Even if vaguely immaterial, the implementation of smart infrastructure reconfigures the surrounding urban space. Digital infrastructure makes complex phenomena like urban ecosystems or everyday practices subject to analysis and governance. It collapses categorical boundaries such as the distinction between public and private space and interconnects formerly incommensurate urban systems. Therefore, it imposes a new logic on the urban fabric. Consequently, smart infrastructure is not merely a technical problem but also it affects how we conceptualize the contemporary city. The distribution of sensors determines which urban entities are taken into account in decision-making. User interfaces grant or deny agency to specific actors. Simulations and models do not just describe urban realities but performatively co-produce them. Visualization techniques are charged with political inscriptions. For this reason, the topic of digital infrastructure requires critical thinking and political action. Emancipatory perspectives must be articulated as interventions in the infrastructural design. Together we will discover how smart infrastructures become part of urban policy and explore how this policy can be altered.
Reverse engineering
Our explorations will begin with a critical reverse engineering of selected case studies. Collectively, we will create cartographies of digital urban infrastructures and their role in heterogeneous urban assemblages. These mappings will juxtapose relevant actors, information types, and processes. Next, we will consider how smart infrastructure redistributes power and enforces a particular version of the modern city. This investigation will be enriched by theoretical approaches such as Governmentality (Michel Foucault), Cosmopolitics (Isabel Stengers and Bruno Latour), and critical Posthumanism (Donna Harraway).

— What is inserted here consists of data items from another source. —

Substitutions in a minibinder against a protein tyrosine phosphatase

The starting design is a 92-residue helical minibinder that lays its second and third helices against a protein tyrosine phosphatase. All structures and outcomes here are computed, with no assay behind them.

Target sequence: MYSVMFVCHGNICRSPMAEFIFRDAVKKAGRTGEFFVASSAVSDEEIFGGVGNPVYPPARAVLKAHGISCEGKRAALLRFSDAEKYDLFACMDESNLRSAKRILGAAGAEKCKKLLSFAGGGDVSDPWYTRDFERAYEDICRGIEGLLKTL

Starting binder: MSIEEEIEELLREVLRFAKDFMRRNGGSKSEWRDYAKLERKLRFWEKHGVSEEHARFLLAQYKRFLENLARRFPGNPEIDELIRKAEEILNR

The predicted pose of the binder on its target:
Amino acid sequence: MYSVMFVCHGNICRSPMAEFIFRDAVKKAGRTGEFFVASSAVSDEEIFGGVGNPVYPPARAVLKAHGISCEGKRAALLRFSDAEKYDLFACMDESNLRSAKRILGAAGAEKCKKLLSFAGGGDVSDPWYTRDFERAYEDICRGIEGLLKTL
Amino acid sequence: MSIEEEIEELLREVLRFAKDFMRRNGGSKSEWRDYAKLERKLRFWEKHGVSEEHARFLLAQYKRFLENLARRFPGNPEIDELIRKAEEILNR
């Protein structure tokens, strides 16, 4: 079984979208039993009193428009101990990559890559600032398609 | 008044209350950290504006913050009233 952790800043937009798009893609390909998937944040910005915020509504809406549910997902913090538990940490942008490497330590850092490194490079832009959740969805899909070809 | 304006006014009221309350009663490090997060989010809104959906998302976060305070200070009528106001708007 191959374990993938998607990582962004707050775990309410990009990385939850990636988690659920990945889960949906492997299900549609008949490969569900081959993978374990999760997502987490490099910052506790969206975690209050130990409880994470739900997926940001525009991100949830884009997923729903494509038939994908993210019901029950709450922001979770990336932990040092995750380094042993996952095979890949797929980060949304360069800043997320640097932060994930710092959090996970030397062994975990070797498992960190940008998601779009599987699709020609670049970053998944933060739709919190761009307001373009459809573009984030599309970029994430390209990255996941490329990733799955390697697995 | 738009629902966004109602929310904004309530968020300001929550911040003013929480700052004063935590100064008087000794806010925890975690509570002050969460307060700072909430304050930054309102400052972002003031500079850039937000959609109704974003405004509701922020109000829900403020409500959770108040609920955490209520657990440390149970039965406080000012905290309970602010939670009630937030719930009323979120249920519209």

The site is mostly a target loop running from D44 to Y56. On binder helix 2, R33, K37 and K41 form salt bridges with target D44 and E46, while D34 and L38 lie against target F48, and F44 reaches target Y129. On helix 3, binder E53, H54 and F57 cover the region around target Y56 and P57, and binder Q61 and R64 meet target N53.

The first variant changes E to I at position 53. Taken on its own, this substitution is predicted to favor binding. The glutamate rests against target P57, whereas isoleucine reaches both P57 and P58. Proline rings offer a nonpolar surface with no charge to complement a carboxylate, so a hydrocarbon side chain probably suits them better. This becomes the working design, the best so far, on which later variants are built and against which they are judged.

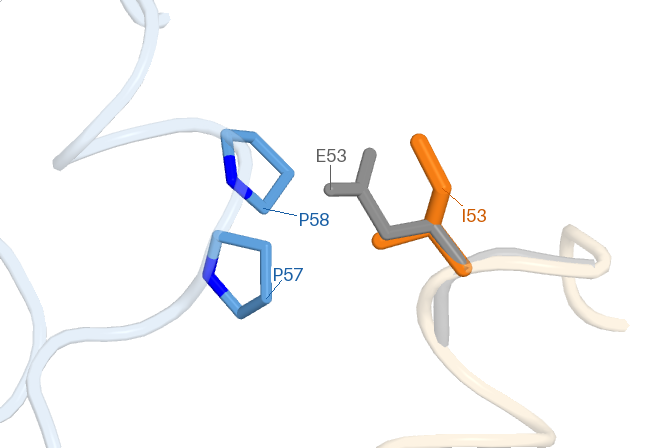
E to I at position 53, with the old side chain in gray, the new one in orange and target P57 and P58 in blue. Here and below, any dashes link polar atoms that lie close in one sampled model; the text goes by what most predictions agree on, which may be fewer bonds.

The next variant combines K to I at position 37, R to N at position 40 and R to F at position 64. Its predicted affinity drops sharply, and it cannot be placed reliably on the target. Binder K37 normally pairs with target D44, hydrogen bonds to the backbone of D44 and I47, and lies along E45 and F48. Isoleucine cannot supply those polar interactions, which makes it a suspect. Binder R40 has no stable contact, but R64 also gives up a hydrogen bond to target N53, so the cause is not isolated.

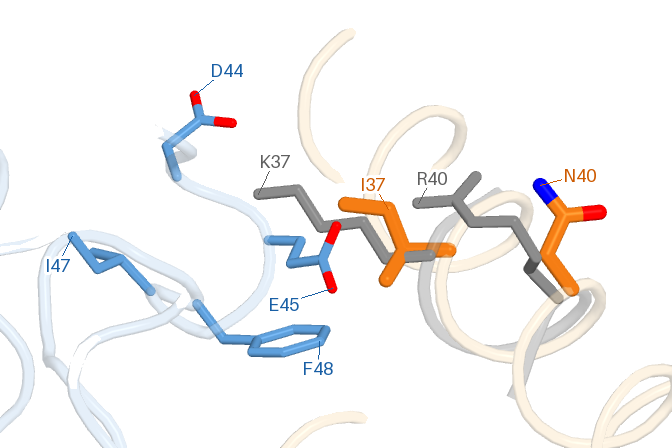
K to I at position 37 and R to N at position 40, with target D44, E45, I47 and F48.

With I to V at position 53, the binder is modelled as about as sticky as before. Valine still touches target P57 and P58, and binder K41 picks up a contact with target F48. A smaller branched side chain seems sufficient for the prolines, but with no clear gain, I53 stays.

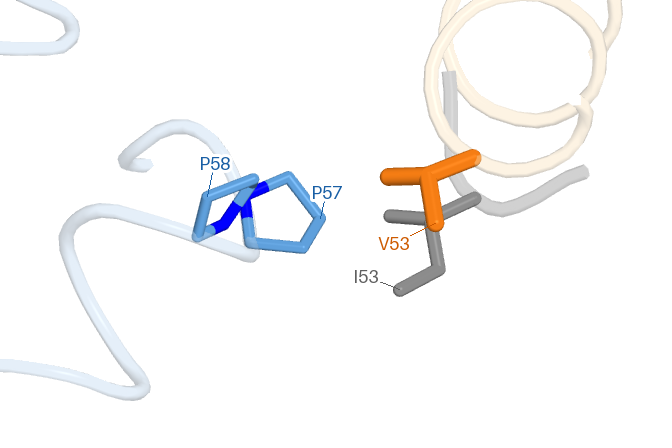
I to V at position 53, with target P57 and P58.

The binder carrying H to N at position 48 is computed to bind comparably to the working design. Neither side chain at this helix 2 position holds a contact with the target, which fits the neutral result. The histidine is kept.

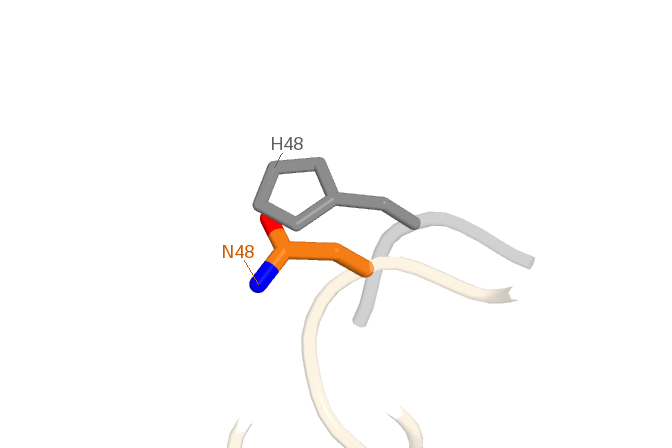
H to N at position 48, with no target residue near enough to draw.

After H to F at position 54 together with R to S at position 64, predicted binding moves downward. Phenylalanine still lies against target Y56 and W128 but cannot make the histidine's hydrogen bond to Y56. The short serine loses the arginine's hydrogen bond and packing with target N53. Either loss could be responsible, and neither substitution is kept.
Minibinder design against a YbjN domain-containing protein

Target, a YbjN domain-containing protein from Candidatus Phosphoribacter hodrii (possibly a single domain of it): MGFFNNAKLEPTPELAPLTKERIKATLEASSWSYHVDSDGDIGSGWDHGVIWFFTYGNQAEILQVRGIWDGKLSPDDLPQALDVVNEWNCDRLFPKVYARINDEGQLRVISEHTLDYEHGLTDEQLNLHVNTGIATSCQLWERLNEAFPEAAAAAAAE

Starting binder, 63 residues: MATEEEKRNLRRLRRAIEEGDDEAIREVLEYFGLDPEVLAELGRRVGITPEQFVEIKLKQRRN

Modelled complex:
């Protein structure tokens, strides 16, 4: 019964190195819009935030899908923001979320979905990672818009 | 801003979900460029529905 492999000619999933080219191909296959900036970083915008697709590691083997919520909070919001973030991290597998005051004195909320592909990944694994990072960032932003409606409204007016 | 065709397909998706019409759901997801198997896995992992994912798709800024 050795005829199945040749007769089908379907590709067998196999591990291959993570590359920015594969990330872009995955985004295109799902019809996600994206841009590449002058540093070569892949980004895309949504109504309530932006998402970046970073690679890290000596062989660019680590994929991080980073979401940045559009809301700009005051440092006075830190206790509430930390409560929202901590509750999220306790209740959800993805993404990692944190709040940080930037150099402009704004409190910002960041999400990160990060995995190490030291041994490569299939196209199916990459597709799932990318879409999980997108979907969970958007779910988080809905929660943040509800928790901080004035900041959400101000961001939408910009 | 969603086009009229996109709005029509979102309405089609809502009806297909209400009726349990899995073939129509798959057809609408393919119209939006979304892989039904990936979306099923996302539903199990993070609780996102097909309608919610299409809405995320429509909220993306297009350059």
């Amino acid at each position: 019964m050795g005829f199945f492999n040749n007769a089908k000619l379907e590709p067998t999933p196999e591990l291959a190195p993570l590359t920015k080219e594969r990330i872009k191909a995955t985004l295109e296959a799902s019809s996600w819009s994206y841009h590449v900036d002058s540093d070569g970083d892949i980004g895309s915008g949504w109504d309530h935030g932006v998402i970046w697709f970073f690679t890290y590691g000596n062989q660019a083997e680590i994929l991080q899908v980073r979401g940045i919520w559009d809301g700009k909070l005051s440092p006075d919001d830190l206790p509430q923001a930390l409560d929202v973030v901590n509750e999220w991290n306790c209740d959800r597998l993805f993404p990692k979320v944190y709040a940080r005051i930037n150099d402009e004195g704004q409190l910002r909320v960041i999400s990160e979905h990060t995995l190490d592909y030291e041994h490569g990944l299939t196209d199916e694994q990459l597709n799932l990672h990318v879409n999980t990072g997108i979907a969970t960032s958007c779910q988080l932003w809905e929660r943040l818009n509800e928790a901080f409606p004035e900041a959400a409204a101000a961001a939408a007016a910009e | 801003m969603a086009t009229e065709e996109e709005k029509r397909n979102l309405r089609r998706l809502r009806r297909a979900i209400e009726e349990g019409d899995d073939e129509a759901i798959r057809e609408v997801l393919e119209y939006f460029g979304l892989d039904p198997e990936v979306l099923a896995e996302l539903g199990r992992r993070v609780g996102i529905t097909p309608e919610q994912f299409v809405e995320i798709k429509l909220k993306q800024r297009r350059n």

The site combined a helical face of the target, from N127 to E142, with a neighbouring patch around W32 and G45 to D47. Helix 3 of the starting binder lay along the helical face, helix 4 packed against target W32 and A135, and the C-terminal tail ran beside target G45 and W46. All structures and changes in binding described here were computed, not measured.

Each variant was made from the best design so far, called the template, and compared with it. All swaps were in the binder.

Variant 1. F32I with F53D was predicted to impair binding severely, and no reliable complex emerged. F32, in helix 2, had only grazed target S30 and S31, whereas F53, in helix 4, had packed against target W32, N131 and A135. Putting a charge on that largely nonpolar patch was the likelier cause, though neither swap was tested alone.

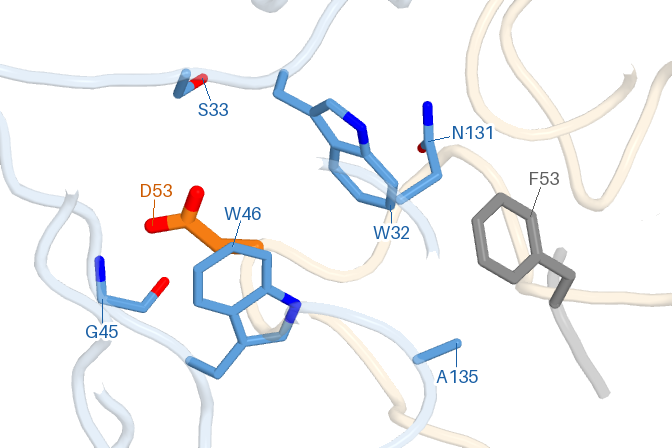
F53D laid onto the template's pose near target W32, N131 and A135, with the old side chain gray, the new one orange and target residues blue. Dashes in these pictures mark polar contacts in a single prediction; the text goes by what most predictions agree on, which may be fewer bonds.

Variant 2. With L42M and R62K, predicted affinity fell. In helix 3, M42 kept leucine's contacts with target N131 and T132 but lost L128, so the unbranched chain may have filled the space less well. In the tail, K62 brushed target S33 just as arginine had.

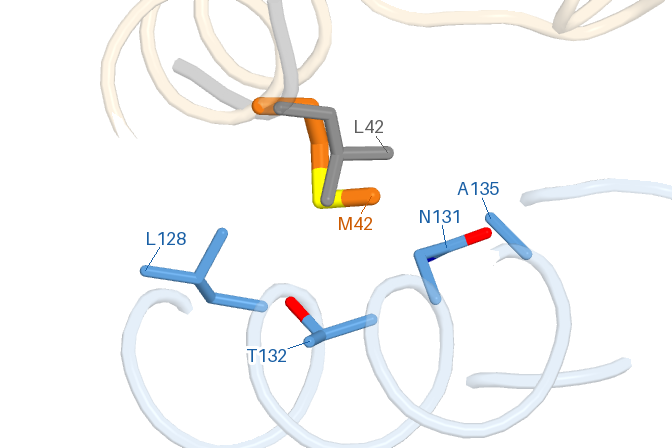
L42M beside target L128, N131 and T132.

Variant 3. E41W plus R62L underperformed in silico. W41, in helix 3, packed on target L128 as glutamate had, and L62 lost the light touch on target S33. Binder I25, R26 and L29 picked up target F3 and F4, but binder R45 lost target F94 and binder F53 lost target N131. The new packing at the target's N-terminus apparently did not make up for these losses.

Interventionist prototyping
Building upon this cartographical study, we will discuss options of active involvement. The seminar participants will replace single elements in the analyzed assemblages with speculative interventions: tactics for disobedient citizens, DIY sensor systems, and alternative visualization techniques. With these prototypes' aid, we will discuss how to defer, inverse, and reappropriate smart infrastructure politics.
Subsequently, the created cartographies and prototypes will be compiled and published as an archive of emancipatory approaches towards the Smart City.